Dalam arahannya kepada para pengelola keuangan daerah, Etik meminta agar proyek strategis tidak ditunda dan segera dilelangkan sejak awal tahun.
“Kegiatan prioritas ini harus mendapatkan perhatian khusus agar pelaksanaan pembangunan berjalan tepat waktu dan tepat sasaran,” ujar Etik.
Sepuluh program prioritas yang ditetapkan Pemkab Sukoharjo pada 2026 meliputi pembangunan Masjid di kawasan eks Terminal Kartasura, peningkatan Jalan Tanjunganom–Daleman, peningkatan Jalan Adi Sumarmo, pemeliharaan Pasar Kartasura, serta pembangunan Pujasera Alun-alun Sukoharjo.

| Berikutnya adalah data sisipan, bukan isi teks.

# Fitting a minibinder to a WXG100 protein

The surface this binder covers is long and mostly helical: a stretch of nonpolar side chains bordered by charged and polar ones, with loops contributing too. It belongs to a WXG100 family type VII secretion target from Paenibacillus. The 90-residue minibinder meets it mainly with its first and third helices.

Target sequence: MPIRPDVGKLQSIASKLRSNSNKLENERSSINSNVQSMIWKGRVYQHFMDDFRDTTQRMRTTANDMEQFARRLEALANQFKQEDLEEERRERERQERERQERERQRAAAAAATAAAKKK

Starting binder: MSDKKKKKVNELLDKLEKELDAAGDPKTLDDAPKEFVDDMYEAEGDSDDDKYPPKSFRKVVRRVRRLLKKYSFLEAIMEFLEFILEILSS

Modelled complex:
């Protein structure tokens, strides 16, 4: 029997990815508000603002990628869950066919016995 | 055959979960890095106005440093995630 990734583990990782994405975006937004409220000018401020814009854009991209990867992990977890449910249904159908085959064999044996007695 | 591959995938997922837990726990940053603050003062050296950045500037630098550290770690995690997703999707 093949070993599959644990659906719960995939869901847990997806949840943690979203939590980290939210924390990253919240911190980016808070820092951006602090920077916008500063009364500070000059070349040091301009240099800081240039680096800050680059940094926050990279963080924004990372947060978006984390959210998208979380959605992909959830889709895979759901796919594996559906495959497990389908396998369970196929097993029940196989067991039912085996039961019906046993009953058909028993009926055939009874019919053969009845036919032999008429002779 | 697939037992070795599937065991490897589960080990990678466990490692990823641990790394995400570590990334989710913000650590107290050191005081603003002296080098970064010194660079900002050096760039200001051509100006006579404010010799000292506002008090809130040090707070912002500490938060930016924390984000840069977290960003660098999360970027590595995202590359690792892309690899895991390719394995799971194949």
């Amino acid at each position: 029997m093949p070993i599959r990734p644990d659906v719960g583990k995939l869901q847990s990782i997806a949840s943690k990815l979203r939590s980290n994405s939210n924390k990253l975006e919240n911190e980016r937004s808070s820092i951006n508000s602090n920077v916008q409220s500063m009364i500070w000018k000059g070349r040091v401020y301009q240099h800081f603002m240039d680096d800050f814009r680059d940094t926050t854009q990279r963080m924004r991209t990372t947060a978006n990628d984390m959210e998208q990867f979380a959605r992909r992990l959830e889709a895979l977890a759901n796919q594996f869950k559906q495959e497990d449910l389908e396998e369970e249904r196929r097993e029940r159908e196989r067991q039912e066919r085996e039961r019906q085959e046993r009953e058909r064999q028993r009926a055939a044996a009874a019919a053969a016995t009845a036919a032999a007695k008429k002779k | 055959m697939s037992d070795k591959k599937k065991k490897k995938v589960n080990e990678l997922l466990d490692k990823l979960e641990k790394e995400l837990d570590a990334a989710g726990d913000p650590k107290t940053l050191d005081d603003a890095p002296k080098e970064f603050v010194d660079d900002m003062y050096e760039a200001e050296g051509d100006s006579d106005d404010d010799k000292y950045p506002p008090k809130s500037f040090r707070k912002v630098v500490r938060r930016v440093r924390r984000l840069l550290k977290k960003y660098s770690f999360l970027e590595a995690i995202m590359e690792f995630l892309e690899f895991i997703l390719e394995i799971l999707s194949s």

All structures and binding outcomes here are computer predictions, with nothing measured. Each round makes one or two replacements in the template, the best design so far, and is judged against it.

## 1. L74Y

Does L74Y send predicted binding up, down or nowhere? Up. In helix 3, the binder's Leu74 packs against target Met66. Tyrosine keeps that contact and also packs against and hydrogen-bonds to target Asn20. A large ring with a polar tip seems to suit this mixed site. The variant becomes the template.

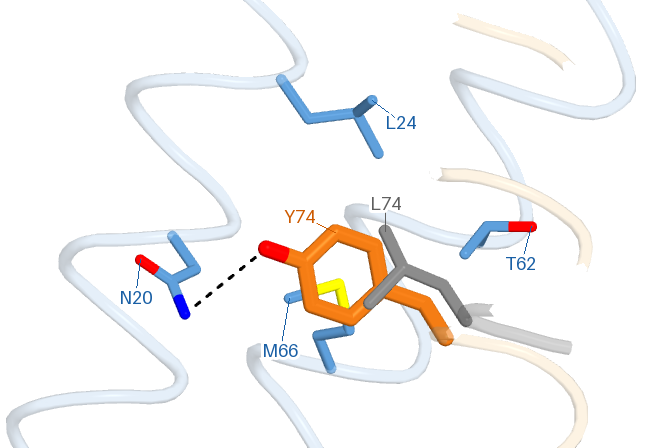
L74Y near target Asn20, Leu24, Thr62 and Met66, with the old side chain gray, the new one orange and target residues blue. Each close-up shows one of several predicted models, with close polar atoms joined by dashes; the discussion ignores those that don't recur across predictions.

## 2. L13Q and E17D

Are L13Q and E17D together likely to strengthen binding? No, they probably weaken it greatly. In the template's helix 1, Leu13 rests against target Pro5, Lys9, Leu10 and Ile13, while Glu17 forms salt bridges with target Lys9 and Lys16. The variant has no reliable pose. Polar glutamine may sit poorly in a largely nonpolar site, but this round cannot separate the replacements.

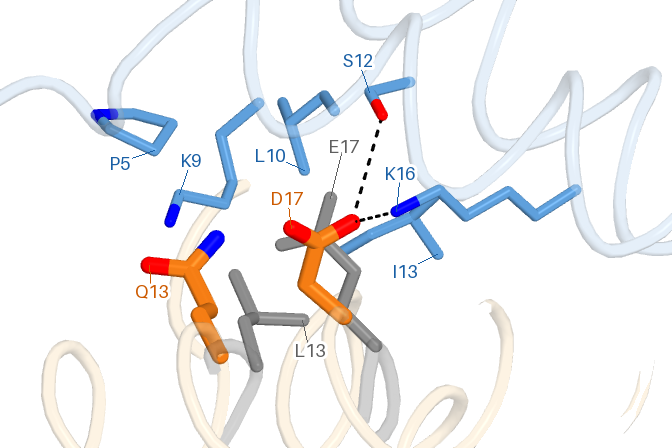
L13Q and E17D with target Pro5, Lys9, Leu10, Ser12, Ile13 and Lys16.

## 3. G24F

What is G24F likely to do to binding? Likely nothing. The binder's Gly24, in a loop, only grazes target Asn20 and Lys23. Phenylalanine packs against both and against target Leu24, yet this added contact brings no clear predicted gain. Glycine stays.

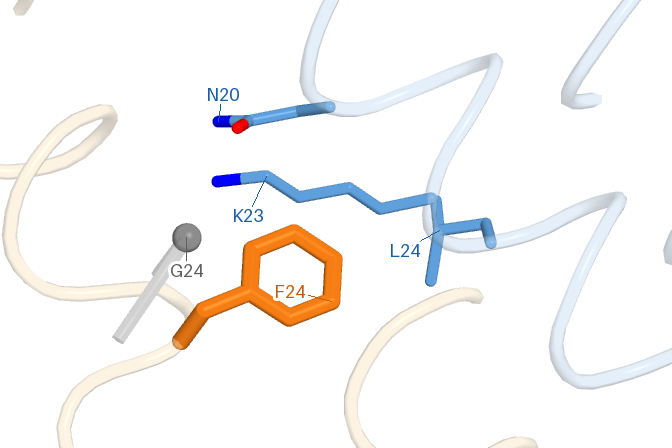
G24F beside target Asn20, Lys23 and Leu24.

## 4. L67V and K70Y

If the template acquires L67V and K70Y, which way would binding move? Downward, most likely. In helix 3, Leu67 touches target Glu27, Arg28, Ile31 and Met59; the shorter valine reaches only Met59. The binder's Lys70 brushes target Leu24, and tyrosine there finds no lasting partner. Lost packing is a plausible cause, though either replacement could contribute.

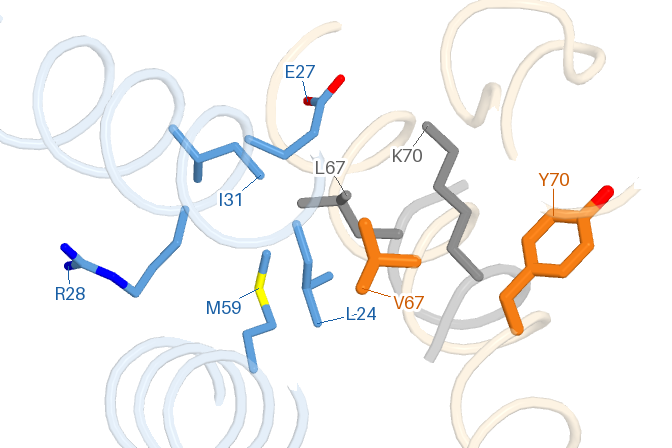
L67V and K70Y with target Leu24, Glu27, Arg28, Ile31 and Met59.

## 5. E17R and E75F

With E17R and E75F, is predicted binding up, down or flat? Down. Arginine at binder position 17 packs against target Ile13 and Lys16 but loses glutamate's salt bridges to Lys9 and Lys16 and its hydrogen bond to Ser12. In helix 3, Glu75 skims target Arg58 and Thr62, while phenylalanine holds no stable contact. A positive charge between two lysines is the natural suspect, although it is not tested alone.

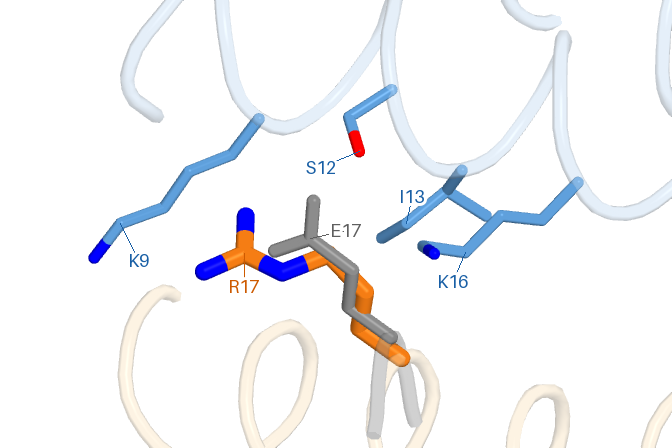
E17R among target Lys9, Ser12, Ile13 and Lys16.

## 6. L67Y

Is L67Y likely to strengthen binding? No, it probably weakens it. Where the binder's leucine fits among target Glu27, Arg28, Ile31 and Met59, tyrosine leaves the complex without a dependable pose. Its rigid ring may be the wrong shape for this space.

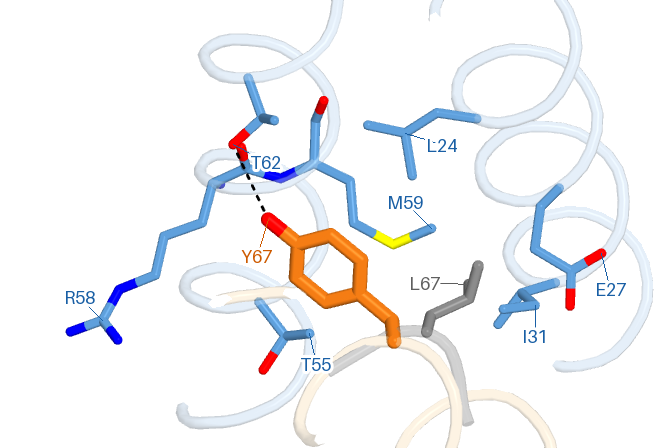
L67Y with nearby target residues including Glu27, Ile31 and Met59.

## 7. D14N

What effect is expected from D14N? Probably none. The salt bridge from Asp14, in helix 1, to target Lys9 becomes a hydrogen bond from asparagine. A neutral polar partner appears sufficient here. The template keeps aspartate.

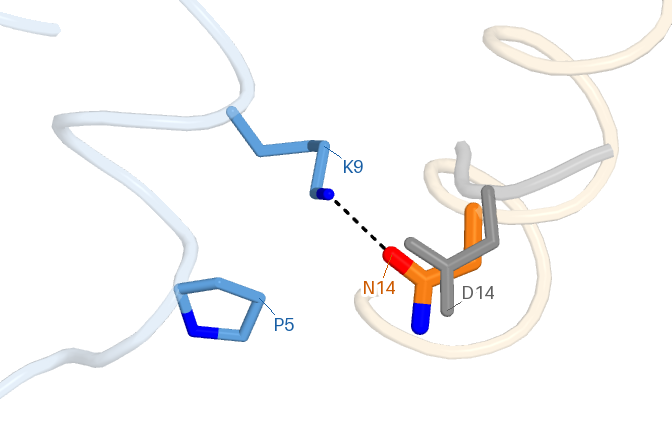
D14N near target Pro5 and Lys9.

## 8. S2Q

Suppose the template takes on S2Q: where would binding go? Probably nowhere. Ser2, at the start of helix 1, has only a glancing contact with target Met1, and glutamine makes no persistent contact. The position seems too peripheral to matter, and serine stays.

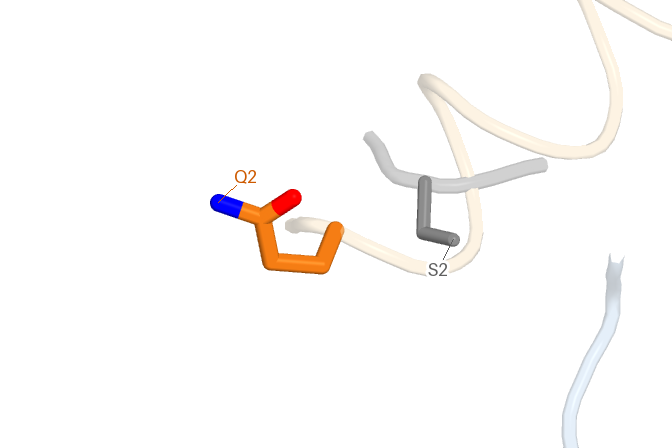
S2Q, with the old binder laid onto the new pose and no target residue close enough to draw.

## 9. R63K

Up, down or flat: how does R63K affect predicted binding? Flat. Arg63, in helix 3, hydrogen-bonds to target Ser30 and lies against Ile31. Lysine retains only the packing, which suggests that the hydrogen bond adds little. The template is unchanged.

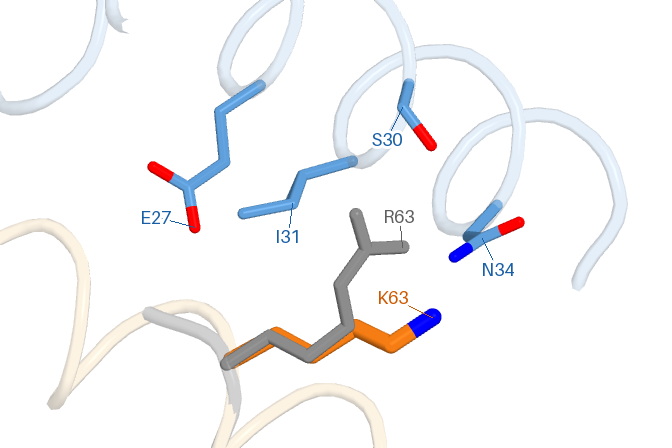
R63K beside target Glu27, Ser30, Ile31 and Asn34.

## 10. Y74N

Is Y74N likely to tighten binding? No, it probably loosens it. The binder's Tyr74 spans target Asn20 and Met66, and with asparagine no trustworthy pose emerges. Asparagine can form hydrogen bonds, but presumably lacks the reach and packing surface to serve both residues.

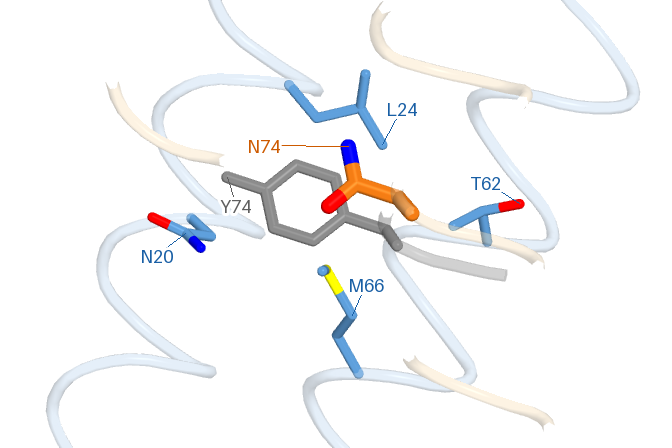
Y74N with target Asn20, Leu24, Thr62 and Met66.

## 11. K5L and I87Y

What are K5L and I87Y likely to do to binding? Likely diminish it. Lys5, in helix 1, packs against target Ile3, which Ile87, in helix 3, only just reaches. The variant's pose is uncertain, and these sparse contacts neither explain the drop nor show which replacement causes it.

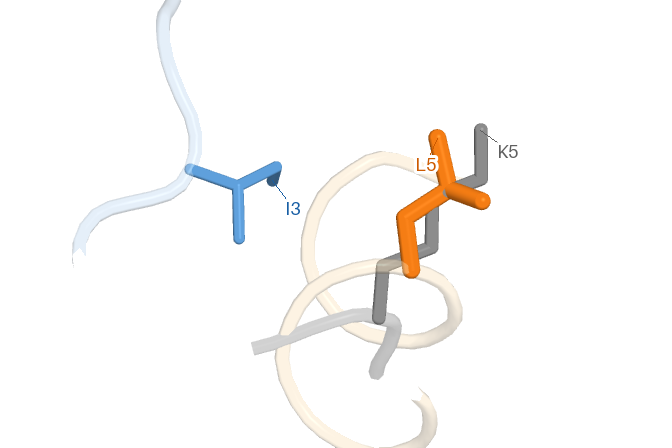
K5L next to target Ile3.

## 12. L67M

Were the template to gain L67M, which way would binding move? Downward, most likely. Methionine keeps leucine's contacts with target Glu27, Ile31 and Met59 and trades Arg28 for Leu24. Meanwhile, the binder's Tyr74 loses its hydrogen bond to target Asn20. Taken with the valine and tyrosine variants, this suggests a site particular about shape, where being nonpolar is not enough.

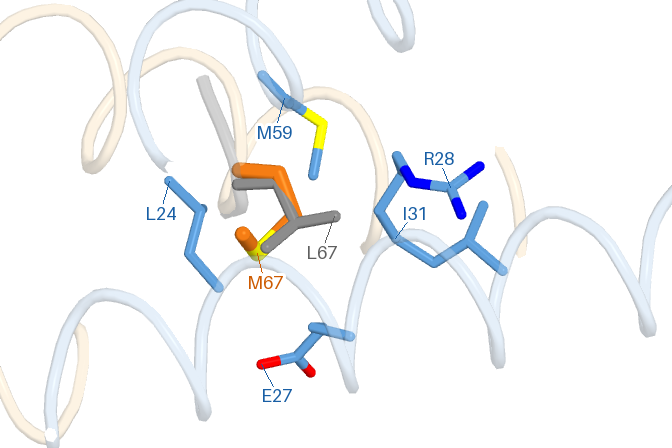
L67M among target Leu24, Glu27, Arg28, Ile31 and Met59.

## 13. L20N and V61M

Selain itu, pengadaan dan pemasangan Penerangan Jalan Umum (PJU) di jalan kabupaten, peningkatan Jalan Tawangsari–Pojok, peningkatan Jalan Ambil-ambil–Tanjung, rehabilitasi saluran drainase Jalan Bekonang–Mojo, serta rehabilitasi Jembatan Sayegan (Calen Sonorejo) juga masuk dalam daftar prioritas utama.
Bupati Etik juga mengingatkan agar kegiatan pengadaan di luar proyek strategis tetap segera dilaksanakan, dengan tetap mengedepankan ketelitian dalam penyusunan kontrak kerja sama dengan pihak ketiga.
Ia menekankan bahwa realisasi anggaran harus berpedoman pada pagu yang tersedia, serta pencairan bantuan keuangan, hibah, dan bantuan sosial tidak menumpuk di akhir tahun.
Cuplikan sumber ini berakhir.